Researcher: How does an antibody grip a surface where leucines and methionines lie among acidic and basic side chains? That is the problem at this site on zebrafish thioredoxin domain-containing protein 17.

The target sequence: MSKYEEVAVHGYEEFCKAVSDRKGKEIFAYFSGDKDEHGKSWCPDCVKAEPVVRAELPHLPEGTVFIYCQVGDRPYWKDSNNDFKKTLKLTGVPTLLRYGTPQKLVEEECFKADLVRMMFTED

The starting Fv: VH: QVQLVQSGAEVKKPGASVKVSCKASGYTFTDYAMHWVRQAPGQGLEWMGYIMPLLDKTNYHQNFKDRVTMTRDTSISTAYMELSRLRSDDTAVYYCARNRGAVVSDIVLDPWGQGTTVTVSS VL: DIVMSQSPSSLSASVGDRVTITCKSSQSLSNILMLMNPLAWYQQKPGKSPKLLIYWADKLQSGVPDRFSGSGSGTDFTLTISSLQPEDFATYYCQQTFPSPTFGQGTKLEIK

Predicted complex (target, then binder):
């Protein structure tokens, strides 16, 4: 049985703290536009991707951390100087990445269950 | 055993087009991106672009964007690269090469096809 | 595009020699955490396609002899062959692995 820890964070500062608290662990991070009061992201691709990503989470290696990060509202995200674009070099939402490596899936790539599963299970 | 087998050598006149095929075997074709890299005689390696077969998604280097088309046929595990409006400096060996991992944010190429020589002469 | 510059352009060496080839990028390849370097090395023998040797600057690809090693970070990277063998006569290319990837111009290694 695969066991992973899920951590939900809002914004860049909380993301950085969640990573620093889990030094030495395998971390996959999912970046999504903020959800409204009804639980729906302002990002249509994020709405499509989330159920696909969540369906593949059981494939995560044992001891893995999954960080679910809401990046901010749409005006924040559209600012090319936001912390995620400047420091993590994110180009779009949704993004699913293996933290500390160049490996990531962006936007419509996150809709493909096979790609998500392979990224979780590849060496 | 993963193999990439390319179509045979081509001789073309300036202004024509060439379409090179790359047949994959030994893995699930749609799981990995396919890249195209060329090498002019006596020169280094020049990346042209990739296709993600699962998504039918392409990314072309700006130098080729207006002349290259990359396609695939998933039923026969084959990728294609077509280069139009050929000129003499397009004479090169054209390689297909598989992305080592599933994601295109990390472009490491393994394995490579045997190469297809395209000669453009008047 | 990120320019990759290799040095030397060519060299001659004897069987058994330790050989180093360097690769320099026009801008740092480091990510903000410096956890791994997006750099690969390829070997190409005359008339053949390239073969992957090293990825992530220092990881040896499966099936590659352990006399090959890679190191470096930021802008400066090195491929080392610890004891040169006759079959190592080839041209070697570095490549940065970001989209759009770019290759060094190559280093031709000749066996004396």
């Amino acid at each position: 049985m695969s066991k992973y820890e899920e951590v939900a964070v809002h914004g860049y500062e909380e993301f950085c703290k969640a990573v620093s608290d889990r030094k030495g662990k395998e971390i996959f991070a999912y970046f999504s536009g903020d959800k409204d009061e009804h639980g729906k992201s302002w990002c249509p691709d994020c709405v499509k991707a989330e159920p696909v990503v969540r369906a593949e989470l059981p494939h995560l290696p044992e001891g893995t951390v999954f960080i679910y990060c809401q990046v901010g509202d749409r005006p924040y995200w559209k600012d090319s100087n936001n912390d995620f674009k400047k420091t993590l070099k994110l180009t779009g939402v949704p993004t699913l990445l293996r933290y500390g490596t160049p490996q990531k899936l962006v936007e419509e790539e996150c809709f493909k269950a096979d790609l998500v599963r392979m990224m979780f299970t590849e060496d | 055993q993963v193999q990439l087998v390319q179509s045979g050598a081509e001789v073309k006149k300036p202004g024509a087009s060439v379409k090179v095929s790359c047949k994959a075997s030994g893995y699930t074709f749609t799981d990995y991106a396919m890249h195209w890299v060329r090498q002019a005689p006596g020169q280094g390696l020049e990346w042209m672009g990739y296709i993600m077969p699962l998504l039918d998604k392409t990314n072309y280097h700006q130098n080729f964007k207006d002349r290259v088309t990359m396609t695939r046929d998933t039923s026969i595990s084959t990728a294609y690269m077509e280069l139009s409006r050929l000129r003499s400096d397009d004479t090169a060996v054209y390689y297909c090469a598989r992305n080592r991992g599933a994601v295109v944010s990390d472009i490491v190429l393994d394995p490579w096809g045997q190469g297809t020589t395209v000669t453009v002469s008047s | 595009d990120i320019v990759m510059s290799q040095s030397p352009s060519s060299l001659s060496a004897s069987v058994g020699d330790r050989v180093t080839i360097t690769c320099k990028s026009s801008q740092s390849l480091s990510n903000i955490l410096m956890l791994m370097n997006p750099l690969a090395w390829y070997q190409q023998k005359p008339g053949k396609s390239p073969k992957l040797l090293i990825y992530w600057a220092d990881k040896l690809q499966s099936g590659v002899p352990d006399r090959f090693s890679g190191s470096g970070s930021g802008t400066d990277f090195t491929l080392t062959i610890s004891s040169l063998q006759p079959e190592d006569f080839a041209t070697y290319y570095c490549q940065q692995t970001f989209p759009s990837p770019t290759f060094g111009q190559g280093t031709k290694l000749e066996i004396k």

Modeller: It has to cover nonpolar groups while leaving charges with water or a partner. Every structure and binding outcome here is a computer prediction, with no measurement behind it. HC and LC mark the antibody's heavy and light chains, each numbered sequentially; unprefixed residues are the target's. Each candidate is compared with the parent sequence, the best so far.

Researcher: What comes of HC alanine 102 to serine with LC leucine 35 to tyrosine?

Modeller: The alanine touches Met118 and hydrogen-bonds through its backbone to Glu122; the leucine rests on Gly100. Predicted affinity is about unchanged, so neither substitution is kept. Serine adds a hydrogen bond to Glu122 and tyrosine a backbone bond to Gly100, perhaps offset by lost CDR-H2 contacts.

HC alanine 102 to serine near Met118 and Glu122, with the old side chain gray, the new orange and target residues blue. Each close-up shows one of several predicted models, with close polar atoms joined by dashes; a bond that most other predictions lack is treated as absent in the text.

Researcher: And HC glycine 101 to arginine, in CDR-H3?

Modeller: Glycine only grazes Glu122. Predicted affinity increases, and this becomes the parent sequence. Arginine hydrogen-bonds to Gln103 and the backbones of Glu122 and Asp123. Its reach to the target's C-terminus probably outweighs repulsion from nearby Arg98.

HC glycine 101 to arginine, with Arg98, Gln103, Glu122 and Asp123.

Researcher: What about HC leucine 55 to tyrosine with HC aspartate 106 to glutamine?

TASK BRIEF
The lines to copy run from the first line of the entries to the line containing "Predicted complex (target, then"; copy them exactly and output nothing else.

EXERCISE RESULT
Researcher: How does an antibody grip a surface where leucines and methionines lie among acidic and basic side chains? That is the problem at this site on zebrafish thioredoxin domain-containing protein 17.

The target sequence: MSKYEEVAVHGYEEFCKAVSDRKGKEIFAYFSGDKDEHGKSWCPDCVKAEPVVRAELPHLPEGTVFIYCQVGDRPYWKDSNNDFKKTLKLTGVPTLLRYGTPQKLVEEECFKADLVRMMFTED

The starting Fv: VH: QVQLVQSGAEVKKPGASVKVSCKASGYTFTDYAMHWVRQAPGQGLEWMGYIMPLLDKTNYHQNFKDRVTMTRDTSISTAYMELSRLRSDDTAVYYCARNRGAVVSDIVLDPWGQGTTVTVSS VL: DIVMSQSPSSLSASVGDRVTITCKSSQSLSNILMLMNPLAWYQQKPGKSPKLLIYWADKLQSGVPDRFSGSGSGTDFTLTISSLQPEDFATYYCQQTFPSPTFGQGTKLEIK

Predicted complex (target, then binder):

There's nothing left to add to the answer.